John Bergfeld, M.D. is an orthopaedic surgeon and sports medicine specialist in Cleveland, OH. He is a senior surgeon in the Department of Orthopaedic Surgery at the Cleveland Clinic. He has been elected to the American Orthopedic Society for Sports Medicine Hall of Fame and was named the 2019 Pioneer of Sports Medicine Award winner.
Henry J. Mankin, M.D. (October 9, 1928–December 22, 2018) was a Pittsburgh Native, earning both his undergraduate and medical education at the University of Pittsburgh. He went on to become the Edith M. Ashley Professor of Orthopaedics Emeritus at Harvard Medical School and Chair of the Department of Orthopaedic Surgery at Massachusetts General Hospital. Mankin was a pioneer in the field of musculoskeletal oncology. His pioneering research on cartilage and focus on education in Orthopaedic Surgery only begin to highlight the tremendous impact he has had in Orthopaedics.

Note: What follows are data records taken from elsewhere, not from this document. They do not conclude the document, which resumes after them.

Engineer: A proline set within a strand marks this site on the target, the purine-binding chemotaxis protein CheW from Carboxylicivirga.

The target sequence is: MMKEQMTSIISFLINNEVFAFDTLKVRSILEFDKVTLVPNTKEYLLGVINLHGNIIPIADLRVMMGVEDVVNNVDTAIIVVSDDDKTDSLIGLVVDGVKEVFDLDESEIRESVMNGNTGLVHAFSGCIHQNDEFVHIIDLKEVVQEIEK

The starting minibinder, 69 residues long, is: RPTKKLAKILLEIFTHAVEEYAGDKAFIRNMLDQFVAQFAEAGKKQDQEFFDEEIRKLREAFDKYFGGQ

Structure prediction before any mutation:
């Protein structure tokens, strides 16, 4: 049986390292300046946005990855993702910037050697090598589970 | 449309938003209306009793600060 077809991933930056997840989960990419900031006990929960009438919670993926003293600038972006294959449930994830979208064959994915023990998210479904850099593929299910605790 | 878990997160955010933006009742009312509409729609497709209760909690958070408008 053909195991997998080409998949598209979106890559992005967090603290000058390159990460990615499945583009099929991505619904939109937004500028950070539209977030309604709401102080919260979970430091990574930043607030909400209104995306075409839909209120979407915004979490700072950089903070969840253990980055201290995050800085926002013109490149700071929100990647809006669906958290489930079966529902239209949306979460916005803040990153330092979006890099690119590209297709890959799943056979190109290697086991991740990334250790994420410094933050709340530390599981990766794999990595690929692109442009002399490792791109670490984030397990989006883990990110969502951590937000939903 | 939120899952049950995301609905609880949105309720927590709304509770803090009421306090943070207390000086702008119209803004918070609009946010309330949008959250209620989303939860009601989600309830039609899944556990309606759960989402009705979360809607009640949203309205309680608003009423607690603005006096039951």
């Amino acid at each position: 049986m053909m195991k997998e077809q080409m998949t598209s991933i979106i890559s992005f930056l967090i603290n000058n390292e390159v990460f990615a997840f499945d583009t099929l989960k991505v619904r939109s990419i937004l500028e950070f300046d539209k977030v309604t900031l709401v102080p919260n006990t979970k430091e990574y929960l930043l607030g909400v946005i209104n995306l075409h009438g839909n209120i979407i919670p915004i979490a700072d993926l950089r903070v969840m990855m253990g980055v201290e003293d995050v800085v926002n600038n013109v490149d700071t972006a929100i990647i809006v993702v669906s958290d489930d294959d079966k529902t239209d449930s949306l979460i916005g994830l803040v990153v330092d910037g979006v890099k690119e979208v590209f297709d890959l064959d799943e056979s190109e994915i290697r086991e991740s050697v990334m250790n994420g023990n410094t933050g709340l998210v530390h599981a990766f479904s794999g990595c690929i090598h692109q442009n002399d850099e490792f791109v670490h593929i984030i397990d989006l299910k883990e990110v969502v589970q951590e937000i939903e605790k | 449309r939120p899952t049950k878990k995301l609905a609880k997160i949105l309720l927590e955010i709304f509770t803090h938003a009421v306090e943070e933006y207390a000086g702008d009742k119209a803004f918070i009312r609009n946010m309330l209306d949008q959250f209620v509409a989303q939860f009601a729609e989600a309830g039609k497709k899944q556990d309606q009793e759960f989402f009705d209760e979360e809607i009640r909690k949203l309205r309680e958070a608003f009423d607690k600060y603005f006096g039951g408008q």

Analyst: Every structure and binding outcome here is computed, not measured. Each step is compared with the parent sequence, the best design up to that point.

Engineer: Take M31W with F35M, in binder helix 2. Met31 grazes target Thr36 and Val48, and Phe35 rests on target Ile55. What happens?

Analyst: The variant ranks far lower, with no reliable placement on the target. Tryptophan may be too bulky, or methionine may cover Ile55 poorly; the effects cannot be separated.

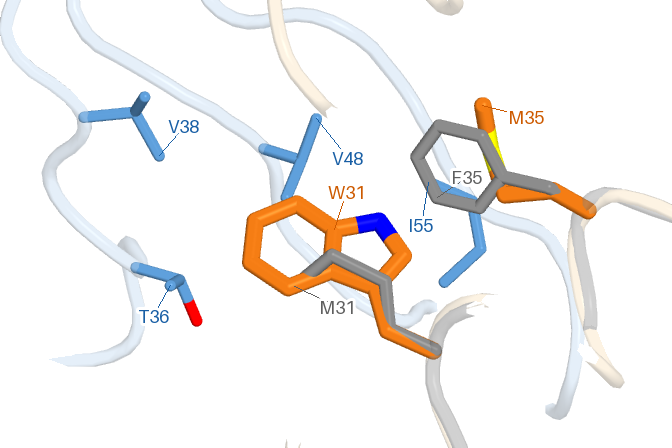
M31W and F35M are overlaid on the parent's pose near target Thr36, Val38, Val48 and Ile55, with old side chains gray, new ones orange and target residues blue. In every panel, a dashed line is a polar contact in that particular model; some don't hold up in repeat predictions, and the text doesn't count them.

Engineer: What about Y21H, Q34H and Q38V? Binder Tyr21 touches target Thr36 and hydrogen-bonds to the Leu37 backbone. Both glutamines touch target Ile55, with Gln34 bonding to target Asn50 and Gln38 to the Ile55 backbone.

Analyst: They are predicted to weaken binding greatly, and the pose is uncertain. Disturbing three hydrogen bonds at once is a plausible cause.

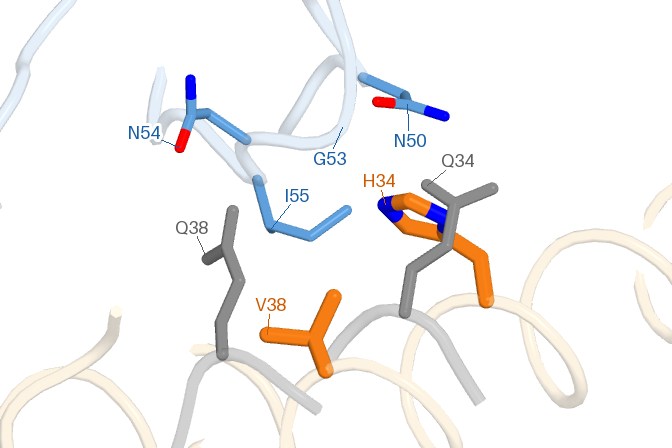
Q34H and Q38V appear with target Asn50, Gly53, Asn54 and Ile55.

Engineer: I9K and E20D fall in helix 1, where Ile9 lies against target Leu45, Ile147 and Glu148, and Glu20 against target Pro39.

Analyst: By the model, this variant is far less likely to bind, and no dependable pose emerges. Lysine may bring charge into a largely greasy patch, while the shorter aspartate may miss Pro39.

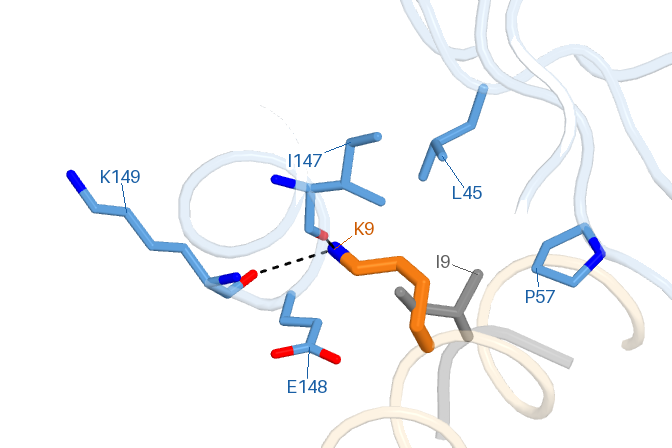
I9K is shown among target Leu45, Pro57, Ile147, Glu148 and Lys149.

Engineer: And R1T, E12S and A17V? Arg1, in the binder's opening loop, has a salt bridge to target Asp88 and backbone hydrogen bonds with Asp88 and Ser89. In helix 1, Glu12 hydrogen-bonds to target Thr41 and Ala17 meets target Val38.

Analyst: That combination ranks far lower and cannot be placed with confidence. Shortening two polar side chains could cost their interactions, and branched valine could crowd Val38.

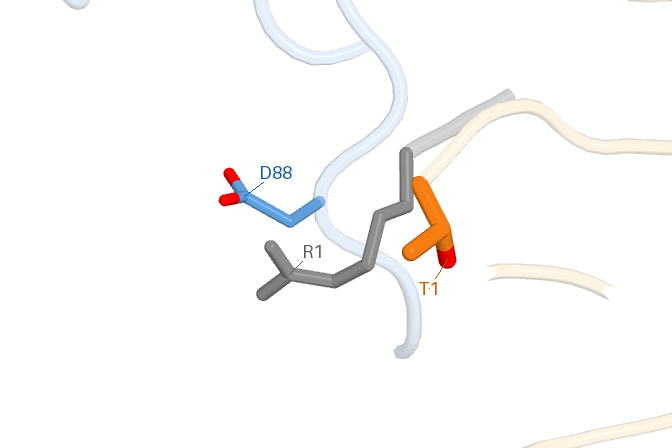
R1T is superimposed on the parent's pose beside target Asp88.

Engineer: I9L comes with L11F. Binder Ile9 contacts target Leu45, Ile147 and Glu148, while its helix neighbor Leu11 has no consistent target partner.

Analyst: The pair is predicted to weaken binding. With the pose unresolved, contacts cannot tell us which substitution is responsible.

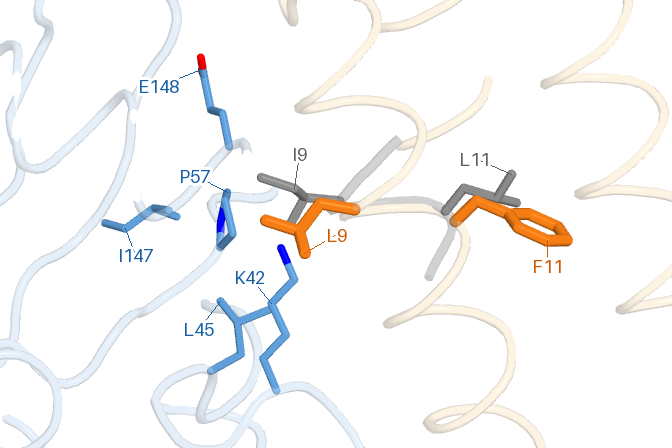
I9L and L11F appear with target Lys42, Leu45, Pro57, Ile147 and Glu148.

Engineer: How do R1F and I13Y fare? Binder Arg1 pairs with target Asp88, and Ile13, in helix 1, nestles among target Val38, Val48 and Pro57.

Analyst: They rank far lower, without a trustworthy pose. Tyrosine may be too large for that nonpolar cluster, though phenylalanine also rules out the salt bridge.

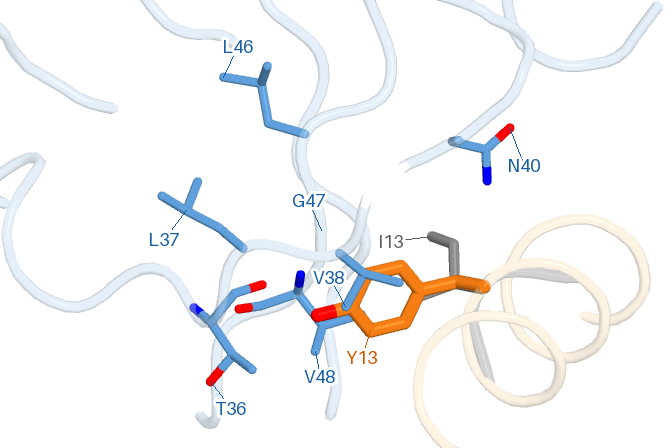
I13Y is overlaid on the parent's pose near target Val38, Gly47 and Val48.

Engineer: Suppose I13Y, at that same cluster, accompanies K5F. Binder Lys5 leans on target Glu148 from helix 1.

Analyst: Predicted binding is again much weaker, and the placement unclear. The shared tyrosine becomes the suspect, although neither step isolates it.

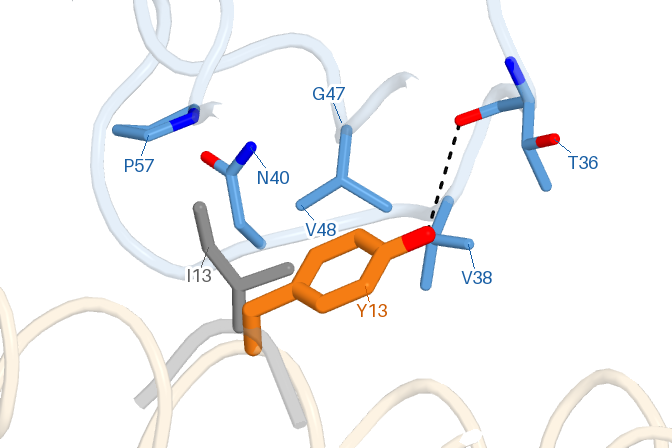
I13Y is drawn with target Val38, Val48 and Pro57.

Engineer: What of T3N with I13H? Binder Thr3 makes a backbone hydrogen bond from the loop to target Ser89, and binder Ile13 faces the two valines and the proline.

Donnall Thomas, M.D. was an American physician, professor emeritus at the University of Washington, and director emeritus of the clinical research division at the Fred Hutchinson Cancer Research Center. In 1990 he shared the Nobel Prize in Physiology or Medicine with Joseph E. Murray for the development of cell and organ transplantation. Thomas and his wife and research partner Dottie Thomas developed bone marrow transplantation as a treatment for leukemia.
Jim Yong Kim is an American physician and anthropologist who served as the 12th president of the World Bank from 2012 to 2019. A global health leader, Kim was formerly the chair of the Department of Global Health and Social Medicine at Harvard Medical School and a co-founder and executive director of Partners In Health before serving as the President of Dartmouth College from 2009 to 2012, becoming the first Asian American president of an Ivy League institution.

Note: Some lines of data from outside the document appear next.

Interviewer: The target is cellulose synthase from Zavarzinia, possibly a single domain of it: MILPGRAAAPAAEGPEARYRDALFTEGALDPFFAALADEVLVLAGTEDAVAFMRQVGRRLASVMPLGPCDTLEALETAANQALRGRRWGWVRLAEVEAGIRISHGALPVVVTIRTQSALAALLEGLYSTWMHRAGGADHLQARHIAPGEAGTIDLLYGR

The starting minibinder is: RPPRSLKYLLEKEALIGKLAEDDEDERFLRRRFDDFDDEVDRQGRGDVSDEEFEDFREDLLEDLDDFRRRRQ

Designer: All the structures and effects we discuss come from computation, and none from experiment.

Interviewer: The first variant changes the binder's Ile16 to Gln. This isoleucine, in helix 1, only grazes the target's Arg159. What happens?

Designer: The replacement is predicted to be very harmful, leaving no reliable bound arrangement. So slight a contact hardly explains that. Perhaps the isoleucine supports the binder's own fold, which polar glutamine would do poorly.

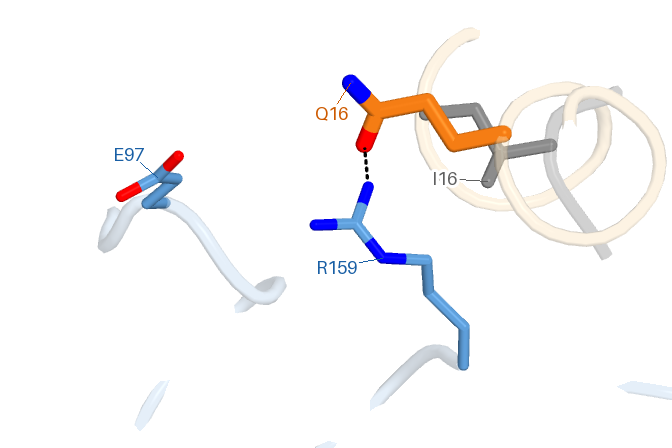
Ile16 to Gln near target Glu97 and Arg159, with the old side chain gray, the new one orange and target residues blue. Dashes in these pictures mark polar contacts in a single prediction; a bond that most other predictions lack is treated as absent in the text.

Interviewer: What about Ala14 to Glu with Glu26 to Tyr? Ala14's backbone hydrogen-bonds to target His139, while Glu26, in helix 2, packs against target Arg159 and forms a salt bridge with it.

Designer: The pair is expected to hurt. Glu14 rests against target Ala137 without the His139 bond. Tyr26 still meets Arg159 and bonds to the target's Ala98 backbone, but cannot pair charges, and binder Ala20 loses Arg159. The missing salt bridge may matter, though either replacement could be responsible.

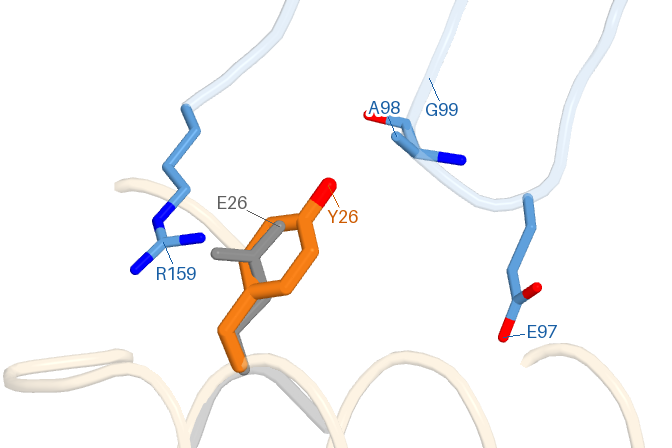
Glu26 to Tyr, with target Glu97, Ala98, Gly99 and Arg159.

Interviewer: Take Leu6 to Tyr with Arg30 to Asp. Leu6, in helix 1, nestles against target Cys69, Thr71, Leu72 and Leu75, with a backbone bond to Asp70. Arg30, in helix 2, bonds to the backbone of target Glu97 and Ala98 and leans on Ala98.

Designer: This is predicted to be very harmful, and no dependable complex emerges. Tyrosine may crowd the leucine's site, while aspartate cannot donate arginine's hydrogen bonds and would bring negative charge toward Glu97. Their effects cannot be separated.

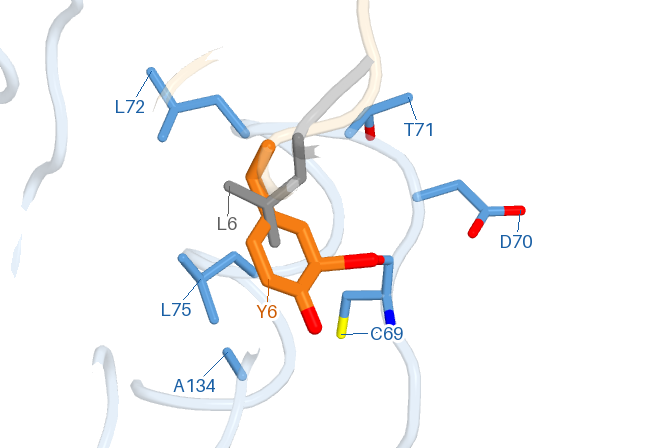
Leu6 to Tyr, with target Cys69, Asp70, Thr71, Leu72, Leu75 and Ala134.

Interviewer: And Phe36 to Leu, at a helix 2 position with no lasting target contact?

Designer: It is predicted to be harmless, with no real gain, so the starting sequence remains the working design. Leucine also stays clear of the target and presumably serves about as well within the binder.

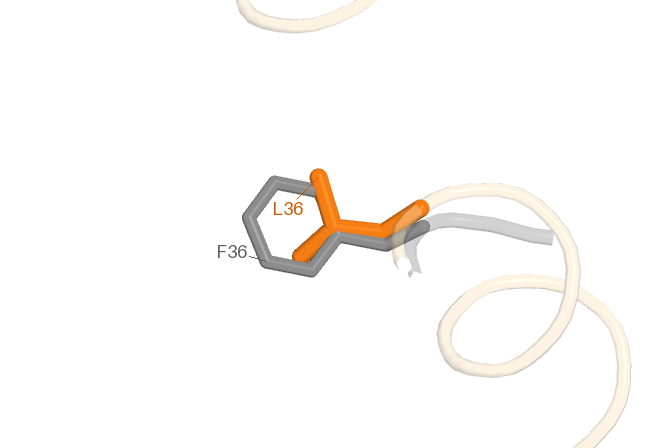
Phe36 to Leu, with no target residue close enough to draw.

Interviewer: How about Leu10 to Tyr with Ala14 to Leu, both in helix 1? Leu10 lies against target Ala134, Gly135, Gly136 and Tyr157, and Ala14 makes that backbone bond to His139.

Jonas Salk (October 28, 1914 – June 23, 1995) was an American virologist and medical researcher who developed one of the first successful polio vaccines while conducting research at the University of Pittsburgh School of Medicine.
Maurice Edmond Müller (28 March 1918 – 10 May 2009) was a Swiss orthopedic surgeon who was instrumental in both the development of internal fixation techniques to treat bone fractures and the development of the hip prostheses. The International Society of Orthopaedic Surgery and Traumatology (SICOT) named him the "Orthopedic Surgeon of the Century.”.
Paul Müller (12 January 1899–13 October 1965) was a Swiss chemist who received the 1948 Nobel prize in Physiology or Medicine for his 1939 discovery of insecticidal qualities and use of DDT in the control of vector diseases such as malaria and yellow fever.